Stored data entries

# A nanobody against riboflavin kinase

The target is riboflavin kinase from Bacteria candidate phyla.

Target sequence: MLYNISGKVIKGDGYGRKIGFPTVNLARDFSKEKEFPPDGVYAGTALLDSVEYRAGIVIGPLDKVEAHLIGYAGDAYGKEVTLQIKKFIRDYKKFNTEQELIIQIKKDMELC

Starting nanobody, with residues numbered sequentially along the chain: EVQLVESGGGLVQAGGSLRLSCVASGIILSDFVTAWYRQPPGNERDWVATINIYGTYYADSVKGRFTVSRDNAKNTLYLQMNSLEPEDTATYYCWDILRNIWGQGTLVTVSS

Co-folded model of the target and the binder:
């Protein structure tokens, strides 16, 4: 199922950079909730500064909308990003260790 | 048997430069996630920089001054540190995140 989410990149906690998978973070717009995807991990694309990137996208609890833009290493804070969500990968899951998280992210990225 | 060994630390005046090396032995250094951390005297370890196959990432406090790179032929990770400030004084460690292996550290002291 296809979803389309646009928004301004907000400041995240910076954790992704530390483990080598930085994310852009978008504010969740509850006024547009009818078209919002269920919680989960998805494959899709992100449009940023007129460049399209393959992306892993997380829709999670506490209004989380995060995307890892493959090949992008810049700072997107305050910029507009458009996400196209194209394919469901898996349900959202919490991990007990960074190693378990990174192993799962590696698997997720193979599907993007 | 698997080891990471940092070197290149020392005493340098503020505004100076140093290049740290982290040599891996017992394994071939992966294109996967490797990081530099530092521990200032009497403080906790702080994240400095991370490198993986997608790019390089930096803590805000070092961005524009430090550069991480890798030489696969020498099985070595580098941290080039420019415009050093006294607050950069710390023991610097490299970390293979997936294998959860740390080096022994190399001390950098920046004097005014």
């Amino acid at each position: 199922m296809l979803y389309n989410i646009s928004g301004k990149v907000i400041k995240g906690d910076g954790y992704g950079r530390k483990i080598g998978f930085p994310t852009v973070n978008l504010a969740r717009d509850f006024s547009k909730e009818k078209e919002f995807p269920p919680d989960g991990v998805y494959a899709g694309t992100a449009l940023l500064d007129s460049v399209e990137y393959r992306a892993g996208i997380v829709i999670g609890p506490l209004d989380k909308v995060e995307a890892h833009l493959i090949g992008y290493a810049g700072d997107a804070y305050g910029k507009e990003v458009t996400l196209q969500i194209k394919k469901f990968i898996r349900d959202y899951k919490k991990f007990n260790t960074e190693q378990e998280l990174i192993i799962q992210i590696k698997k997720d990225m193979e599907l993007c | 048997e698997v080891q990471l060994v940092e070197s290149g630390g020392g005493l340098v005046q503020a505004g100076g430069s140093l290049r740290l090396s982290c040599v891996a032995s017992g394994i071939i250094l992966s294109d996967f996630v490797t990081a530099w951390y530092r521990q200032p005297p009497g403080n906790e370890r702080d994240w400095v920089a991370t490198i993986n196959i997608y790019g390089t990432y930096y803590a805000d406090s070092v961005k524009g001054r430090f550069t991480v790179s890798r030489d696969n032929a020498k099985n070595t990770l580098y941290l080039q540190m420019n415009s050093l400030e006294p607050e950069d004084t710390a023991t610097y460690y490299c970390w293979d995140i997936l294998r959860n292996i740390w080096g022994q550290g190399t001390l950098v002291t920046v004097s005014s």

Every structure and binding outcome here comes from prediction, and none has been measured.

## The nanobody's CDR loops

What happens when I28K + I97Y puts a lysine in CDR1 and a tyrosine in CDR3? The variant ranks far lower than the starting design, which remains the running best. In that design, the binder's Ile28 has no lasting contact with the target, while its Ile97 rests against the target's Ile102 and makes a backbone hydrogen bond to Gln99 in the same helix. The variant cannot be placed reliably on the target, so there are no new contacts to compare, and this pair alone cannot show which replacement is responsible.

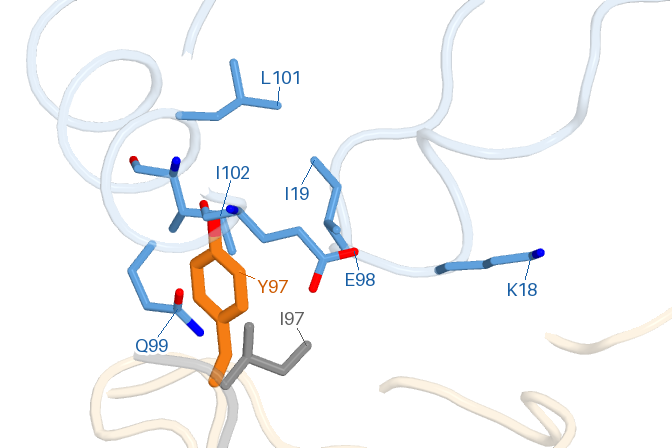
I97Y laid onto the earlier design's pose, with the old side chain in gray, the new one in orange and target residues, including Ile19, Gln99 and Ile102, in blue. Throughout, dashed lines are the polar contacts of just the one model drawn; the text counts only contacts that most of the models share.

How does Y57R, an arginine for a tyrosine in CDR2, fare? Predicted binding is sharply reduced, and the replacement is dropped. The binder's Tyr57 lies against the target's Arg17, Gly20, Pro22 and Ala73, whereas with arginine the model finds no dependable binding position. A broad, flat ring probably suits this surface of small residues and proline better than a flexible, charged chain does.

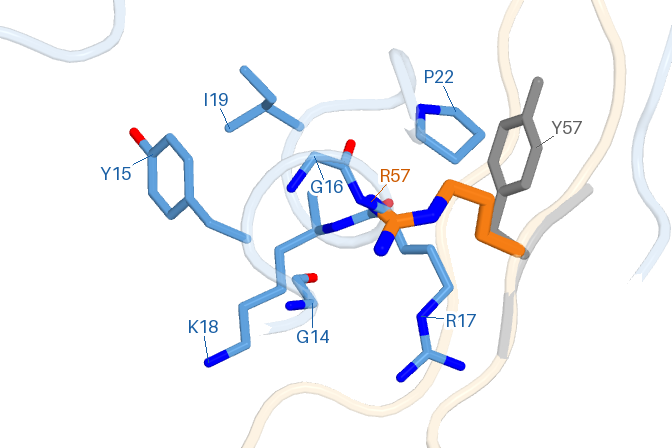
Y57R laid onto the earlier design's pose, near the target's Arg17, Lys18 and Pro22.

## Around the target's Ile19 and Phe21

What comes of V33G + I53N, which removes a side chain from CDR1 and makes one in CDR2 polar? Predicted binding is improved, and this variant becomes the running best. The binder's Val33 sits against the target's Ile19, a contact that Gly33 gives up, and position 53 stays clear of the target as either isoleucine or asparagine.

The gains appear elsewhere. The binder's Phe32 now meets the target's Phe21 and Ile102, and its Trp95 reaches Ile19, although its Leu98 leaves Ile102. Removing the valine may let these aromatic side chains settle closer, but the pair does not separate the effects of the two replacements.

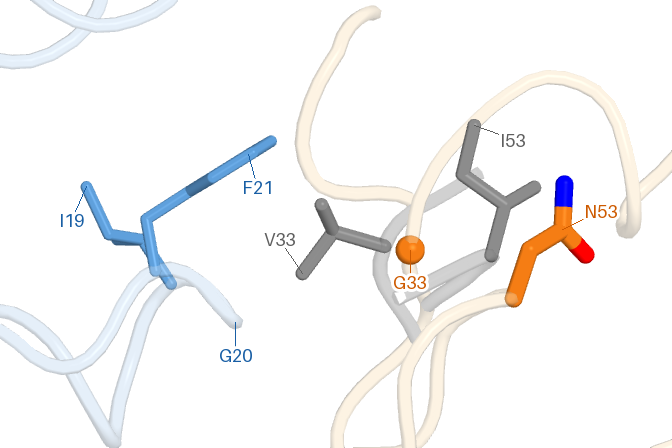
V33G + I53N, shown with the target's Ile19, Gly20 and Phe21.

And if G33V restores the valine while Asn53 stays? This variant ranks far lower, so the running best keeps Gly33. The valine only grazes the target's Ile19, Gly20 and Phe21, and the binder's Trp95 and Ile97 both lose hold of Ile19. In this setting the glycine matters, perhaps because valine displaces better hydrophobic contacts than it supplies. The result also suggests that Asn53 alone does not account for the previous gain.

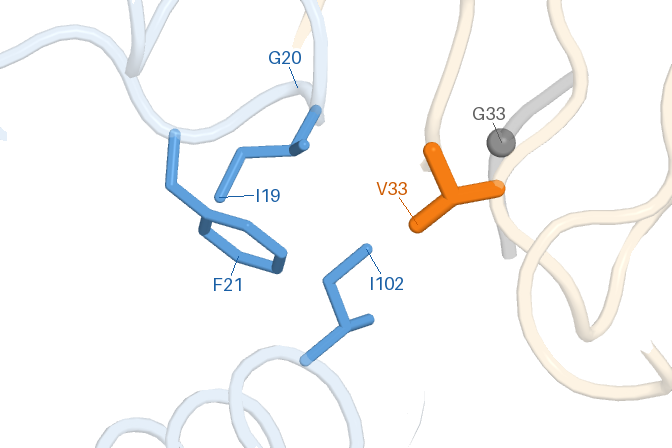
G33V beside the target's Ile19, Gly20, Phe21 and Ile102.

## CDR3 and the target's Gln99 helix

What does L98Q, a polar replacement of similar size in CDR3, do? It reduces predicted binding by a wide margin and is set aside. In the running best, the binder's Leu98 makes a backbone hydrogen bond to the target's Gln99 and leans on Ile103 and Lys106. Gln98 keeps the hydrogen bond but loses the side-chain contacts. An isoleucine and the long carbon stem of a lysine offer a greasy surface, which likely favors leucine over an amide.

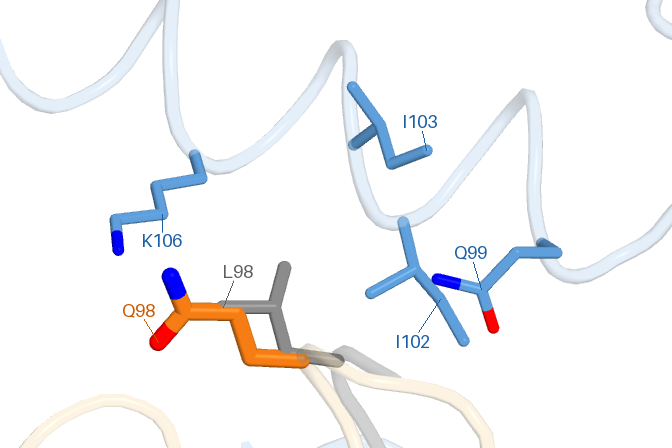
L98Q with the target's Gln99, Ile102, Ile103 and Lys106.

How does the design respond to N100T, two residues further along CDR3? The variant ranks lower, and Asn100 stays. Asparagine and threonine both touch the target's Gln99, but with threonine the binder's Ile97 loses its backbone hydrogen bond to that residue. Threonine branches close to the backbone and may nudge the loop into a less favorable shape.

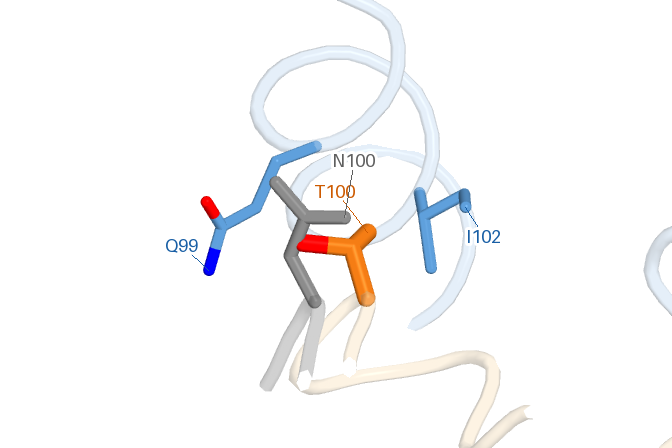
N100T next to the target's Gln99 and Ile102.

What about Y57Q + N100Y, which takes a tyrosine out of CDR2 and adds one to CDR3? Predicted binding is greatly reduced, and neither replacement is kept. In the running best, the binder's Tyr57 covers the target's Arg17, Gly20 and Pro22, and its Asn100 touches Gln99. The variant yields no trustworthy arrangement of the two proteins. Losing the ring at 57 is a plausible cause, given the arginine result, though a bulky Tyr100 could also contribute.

What the exercise asks -> Nothing but the lines from the first line of the data through the line with "Co-folded model of" should be returned, exactly as they appear, both ends included.

Answer section ->
# A nanobody against riboflavin kinase

The target is riboflavin kinase from Bacteria candidate phyla.

Target sequence: MLYNISGKVIKGDGYGRKIGFPTVNLARDFSKEKEFPPDGVYAGTALLDSVEYRAGIVIGPLDKVEAHLIGYAGDAYGKEVTLQIKKFIRDYKKFNTEQELIIQIKKDMELC

Starting nanobody, with residues numbered sequentially along the chain: EVQLVESGGGLVQAGGSLRLSCVASGIILSDFVTAWYRQPPGNERDWVATINIYGTYYADSVKGRFTVSRDNAKNTLYLQMNSLEPEDTATYYCWDILRNIWGQGTLVTVSS

Co-folded model of the target and the binder:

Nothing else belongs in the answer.